Recommendation: WAIT. Current price offers reasonable value, but the $121 low from February shows the stock can go lower if Q1 2026 disappoints. Accumulate at $125-135 for a 30-40% margin of safety to normalized fair value. Strong buy below $110 where the risk/reward becomes asymmetric.
This is not a "sleep well at night" stock -- it requires conviction that Medicaid rate cycles mean-revert and tolerance for 2-3 years of compressed earnings. But for patient investors willing to underwrite cyclical trough risk in an essential-service business backed by two of the world's best value investors, MOH offers compelling risk-adjusted returns.

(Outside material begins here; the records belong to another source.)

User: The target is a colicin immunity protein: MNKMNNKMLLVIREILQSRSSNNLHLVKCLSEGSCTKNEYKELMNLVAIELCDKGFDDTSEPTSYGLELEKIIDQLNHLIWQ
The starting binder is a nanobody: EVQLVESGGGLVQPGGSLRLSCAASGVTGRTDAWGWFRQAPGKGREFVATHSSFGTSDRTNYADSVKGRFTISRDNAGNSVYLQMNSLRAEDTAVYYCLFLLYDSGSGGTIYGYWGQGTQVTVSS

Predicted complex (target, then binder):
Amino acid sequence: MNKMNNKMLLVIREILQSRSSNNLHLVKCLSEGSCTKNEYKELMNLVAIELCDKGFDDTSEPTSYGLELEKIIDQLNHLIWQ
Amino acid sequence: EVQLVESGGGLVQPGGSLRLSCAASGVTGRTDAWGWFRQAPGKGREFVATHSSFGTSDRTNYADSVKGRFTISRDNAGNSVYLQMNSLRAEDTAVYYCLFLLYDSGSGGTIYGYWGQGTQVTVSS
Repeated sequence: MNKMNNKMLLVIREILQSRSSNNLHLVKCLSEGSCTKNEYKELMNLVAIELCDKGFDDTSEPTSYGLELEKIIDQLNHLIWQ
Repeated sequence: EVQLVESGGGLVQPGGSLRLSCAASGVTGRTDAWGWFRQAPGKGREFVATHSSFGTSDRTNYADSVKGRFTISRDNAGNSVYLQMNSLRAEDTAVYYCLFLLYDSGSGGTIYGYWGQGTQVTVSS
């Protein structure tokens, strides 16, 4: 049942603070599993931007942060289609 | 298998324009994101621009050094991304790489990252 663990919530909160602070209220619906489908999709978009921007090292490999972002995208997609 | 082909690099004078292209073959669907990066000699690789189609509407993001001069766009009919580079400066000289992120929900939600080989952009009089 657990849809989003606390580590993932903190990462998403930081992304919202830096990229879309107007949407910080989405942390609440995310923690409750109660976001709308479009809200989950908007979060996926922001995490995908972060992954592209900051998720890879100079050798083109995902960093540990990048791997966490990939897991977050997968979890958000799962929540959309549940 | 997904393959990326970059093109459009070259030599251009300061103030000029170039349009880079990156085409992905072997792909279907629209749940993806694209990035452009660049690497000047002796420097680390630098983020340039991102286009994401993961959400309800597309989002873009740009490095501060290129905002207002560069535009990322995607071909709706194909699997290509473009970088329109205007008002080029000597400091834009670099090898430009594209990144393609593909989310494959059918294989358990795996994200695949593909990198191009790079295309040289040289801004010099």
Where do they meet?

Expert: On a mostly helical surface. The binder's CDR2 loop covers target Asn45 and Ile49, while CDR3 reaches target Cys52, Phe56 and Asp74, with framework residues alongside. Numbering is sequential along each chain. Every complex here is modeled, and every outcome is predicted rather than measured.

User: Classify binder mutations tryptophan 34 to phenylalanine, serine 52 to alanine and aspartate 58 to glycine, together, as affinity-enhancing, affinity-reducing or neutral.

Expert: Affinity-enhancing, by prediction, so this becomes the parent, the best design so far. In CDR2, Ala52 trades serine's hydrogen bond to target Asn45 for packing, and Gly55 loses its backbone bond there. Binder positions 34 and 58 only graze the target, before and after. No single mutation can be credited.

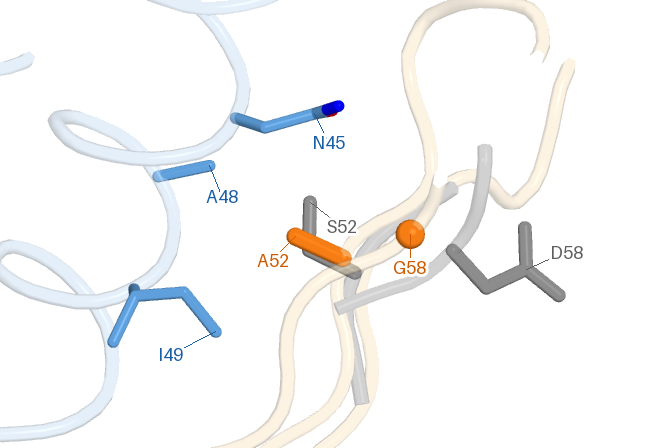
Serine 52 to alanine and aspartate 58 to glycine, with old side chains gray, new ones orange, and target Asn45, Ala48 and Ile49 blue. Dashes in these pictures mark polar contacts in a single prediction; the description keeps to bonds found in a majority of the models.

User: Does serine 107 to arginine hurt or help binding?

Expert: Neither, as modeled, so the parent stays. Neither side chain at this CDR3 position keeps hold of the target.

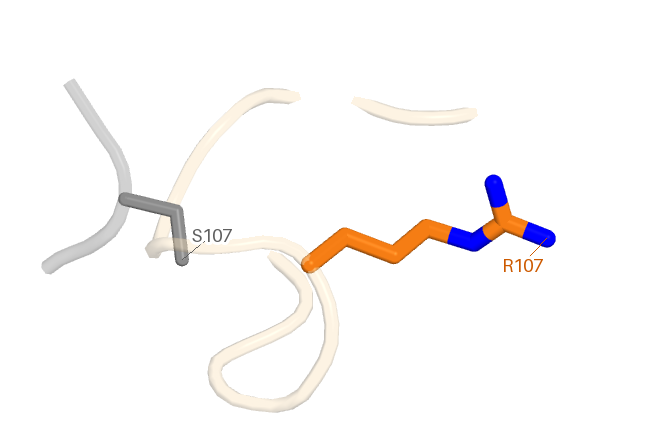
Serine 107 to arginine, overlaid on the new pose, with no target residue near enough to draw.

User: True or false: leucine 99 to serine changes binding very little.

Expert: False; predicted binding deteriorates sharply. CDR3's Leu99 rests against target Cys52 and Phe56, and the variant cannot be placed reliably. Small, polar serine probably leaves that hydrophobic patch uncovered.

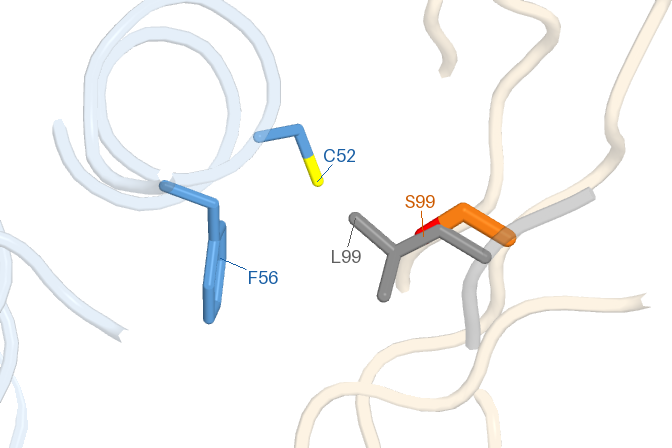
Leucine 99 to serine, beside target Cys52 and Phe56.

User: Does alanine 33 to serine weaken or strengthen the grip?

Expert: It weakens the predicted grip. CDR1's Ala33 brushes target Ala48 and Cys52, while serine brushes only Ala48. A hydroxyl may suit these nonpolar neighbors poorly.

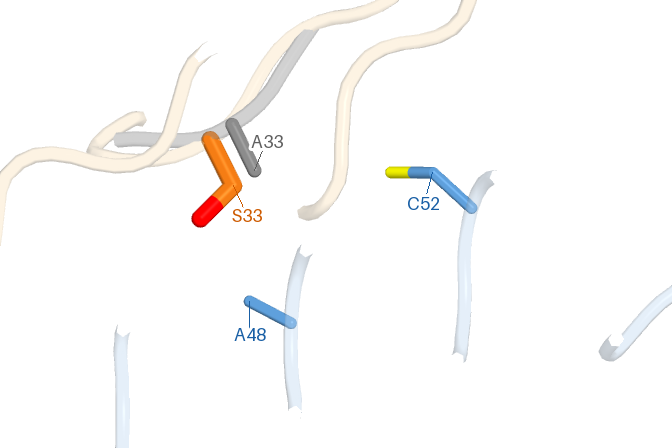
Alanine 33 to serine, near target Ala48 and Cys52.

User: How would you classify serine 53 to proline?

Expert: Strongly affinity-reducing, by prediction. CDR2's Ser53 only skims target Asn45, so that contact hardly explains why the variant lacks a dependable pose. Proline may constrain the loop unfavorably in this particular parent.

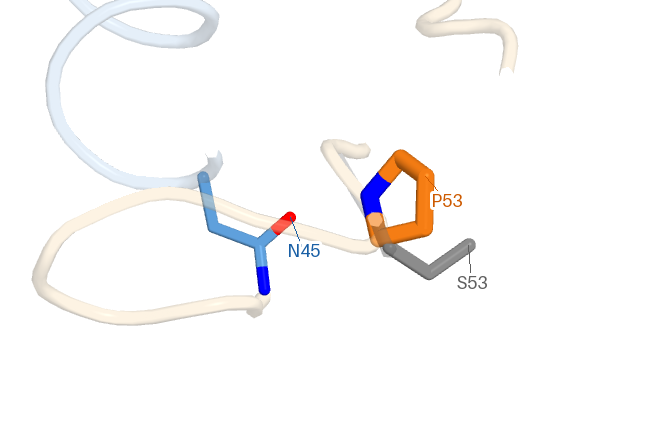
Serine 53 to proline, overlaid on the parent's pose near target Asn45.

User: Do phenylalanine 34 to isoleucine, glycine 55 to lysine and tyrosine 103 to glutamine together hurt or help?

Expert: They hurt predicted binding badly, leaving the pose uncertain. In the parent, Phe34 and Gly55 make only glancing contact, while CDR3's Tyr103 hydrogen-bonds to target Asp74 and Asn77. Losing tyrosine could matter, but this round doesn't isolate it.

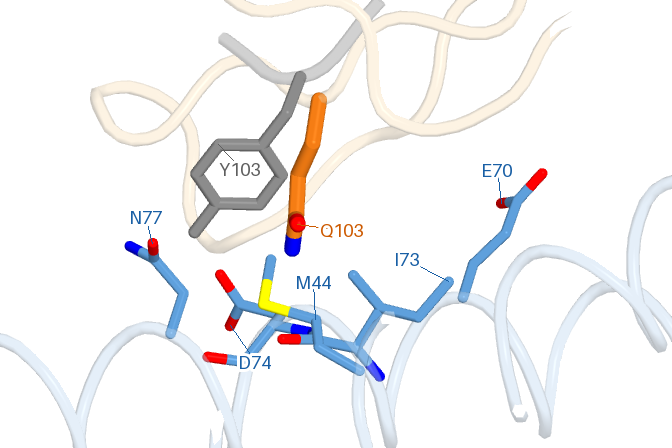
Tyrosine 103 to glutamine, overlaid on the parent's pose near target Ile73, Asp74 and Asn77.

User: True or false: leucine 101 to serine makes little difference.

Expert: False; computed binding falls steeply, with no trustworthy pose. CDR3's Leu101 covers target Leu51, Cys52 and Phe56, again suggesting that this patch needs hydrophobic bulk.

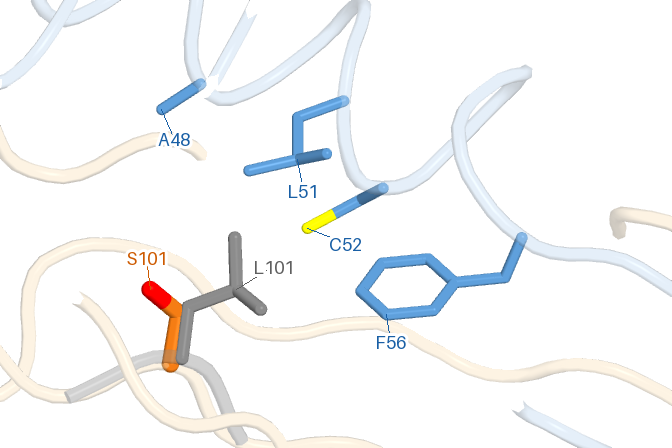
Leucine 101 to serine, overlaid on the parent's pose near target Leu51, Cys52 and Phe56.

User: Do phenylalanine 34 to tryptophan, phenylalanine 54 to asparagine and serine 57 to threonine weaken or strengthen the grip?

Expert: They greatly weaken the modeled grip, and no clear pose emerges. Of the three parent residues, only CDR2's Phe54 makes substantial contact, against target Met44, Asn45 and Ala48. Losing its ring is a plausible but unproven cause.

Appendix: Key Financial Data
Quarterly EPS Trend (Last 8 Quarters)
| Quarter | Revenue | GAAP EPS | Adj EPS | MCR |
|---|---|---|---|---|
| Q4 2025 | $11.38B | -$3.15 | -$2.75 | 94.6% |
| Q3 2025 | $11.48B | $1.51 | $1.84 | 92.6% |
| Q2 2025 | $11.43B | $4.75 | $5.48 | 90.3% |
| Q1 2025 | $11.15B | $5.45 | $6.08 | 89.7% |
| Q4 2024 | $10.50B | $4.44 | $5.05 | 90.2% |
| Q3 2024 | $10.34B | $5.65 | $6.01 | 89.2% |
| Q2 2024 | $9.88B | $5.17 | $5.86 | 89.8% |
| Q1 2024 | $9.93B | $5.17 | $5.73 | 89.0% |
2026 Guidance Summary
| Metric | 2026 Guidance |
|---|---|
| Premium Revenue | $42.2B (-2% vs 2025) |
| GAAP EPS | >= $3.20 |
| Adjusted EPS | >= $5.00 |
| Consolidated MCR | 92.6% |
| Medicaid MCR | 92.9% |
| Medicare MCR | 94.0% |
| Marketplace MCR | 85.5% |
| G&A Ratio (Adj) | 6.4% |
Share Count Reduction
| Year | Diluted Shares (M) | Buybacks |
|---|---|---|
| 2025 | 52.9M | $1,037M |
| 2024 | 56.5M | $1,057M |
| 2023 | 58.6M | $60M |
| 2022 | 57.8M | $454M |
| 2021 | 58.4M | $181M |
Data Sources: AlphaVantage API (financial statements, earnings), Molina Healthcare Q4 2025 earnings release (investors.molinahealthcare.com), StockAnalysis.com (financial data cross-reference), WebSearch (Klarman/Burry positions, management data).